◆ TASK INSTRUCTIONS ◆
Look through the entries below. Say how many lines include "either", with nothing added.

◆ TASK INPUT ◆
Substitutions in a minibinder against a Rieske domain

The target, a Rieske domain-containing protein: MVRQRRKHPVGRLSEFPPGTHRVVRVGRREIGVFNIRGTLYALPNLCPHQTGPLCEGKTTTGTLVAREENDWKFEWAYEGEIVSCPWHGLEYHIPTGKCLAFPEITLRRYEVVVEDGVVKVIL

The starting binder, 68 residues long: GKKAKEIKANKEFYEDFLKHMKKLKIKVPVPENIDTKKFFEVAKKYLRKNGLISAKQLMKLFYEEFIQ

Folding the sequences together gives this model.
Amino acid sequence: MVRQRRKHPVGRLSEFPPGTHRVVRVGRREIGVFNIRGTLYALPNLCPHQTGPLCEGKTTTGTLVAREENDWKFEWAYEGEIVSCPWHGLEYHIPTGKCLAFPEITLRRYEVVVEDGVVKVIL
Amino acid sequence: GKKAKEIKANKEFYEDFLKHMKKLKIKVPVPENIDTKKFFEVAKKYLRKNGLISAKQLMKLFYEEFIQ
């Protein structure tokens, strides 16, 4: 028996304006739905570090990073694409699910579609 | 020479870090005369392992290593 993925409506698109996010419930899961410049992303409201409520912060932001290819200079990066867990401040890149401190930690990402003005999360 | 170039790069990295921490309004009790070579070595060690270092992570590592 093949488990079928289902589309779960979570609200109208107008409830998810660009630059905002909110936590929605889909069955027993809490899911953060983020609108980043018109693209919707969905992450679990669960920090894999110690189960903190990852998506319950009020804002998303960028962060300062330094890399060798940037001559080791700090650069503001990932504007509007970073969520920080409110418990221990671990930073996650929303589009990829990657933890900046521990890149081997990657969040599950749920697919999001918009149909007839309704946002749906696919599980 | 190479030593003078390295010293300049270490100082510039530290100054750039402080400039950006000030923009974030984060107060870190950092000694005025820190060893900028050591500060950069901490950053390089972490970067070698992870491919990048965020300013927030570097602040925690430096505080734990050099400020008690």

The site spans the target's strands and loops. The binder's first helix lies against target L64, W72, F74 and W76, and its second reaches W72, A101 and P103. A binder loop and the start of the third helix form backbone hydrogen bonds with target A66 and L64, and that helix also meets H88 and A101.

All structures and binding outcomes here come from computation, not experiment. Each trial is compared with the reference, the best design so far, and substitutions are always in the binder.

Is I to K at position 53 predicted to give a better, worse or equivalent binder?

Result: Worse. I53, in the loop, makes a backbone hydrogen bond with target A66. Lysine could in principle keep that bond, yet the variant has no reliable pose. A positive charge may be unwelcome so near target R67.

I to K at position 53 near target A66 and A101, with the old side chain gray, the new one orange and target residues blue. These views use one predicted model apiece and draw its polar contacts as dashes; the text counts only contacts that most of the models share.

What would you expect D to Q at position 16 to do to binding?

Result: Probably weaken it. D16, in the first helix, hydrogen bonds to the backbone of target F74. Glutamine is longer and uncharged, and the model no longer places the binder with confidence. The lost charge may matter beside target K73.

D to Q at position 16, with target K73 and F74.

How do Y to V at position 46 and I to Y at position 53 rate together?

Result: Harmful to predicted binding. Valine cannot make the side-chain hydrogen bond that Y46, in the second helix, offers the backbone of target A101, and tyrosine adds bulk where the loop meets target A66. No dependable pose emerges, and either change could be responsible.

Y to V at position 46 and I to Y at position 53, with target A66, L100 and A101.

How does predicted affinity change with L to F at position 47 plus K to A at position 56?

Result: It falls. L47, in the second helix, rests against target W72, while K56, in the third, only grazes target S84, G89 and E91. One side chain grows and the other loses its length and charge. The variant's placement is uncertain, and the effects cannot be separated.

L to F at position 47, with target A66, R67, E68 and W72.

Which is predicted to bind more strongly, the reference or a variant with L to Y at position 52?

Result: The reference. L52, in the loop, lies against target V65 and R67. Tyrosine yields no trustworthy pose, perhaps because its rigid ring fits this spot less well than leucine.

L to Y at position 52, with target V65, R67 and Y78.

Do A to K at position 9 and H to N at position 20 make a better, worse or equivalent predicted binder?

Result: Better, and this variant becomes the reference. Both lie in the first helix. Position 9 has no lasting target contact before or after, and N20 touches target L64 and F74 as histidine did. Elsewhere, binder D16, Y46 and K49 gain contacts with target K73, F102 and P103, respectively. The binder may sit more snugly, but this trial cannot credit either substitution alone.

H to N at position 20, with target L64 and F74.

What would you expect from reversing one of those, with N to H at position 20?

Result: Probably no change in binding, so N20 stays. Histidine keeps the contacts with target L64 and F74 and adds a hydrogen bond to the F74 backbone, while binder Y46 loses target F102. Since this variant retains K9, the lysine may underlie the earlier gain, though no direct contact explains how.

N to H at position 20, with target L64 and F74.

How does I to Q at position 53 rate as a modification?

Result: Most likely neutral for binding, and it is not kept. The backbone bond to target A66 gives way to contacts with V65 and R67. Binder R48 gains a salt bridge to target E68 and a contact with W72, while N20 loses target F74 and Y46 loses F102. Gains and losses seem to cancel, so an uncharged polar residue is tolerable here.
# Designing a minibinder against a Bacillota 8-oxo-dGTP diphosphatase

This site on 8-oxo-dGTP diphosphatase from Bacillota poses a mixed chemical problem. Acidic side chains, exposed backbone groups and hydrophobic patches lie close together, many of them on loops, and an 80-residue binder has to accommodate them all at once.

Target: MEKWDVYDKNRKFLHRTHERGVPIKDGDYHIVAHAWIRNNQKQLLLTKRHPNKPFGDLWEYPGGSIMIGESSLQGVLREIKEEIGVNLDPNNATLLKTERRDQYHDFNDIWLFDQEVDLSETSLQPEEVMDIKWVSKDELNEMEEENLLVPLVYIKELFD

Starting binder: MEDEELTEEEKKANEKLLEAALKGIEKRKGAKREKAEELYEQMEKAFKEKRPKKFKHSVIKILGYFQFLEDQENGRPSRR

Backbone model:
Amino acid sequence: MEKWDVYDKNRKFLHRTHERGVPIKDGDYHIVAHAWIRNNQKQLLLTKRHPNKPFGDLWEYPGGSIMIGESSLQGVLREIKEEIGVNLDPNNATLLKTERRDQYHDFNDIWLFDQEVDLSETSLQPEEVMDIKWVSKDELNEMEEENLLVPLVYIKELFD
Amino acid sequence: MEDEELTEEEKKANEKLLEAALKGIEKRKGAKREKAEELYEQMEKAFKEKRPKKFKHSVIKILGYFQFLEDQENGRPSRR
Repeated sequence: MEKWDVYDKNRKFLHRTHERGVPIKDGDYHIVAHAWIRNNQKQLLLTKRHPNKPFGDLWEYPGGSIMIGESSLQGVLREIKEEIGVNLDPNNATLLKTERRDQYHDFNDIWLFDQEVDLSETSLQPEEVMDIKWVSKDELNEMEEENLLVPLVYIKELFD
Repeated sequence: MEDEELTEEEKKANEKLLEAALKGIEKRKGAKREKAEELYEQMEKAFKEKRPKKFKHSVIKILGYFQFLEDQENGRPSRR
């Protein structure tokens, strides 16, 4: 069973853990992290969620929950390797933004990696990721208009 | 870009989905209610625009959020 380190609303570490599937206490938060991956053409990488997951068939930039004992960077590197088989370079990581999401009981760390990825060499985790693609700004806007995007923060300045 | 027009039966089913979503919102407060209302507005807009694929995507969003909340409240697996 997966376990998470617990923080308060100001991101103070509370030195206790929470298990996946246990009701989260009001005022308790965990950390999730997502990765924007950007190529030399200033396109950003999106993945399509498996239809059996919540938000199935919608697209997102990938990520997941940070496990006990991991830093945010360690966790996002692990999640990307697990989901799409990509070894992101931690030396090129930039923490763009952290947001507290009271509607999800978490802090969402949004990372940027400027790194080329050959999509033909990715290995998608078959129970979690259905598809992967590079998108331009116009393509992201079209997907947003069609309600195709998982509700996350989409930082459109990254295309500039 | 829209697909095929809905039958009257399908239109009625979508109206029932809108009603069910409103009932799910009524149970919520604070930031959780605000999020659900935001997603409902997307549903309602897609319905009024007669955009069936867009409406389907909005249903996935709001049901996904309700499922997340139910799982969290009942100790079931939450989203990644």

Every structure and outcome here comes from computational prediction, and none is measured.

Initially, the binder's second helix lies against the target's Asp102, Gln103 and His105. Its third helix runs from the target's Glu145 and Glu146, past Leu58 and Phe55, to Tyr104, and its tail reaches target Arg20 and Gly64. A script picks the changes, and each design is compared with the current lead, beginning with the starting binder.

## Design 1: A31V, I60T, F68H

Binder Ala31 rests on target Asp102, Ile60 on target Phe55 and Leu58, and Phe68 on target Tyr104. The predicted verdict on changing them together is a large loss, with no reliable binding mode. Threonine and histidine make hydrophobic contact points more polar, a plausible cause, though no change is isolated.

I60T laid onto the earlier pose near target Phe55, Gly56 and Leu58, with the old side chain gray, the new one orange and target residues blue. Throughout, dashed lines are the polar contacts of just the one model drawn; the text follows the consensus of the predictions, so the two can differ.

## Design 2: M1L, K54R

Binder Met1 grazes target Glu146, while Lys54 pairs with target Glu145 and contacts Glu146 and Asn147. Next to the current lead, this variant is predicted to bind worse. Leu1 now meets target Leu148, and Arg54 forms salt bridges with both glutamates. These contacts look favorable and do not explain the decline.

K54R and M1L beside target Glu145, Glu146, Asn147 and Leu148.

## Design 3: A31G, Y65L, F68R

◆ RESULT ◆
2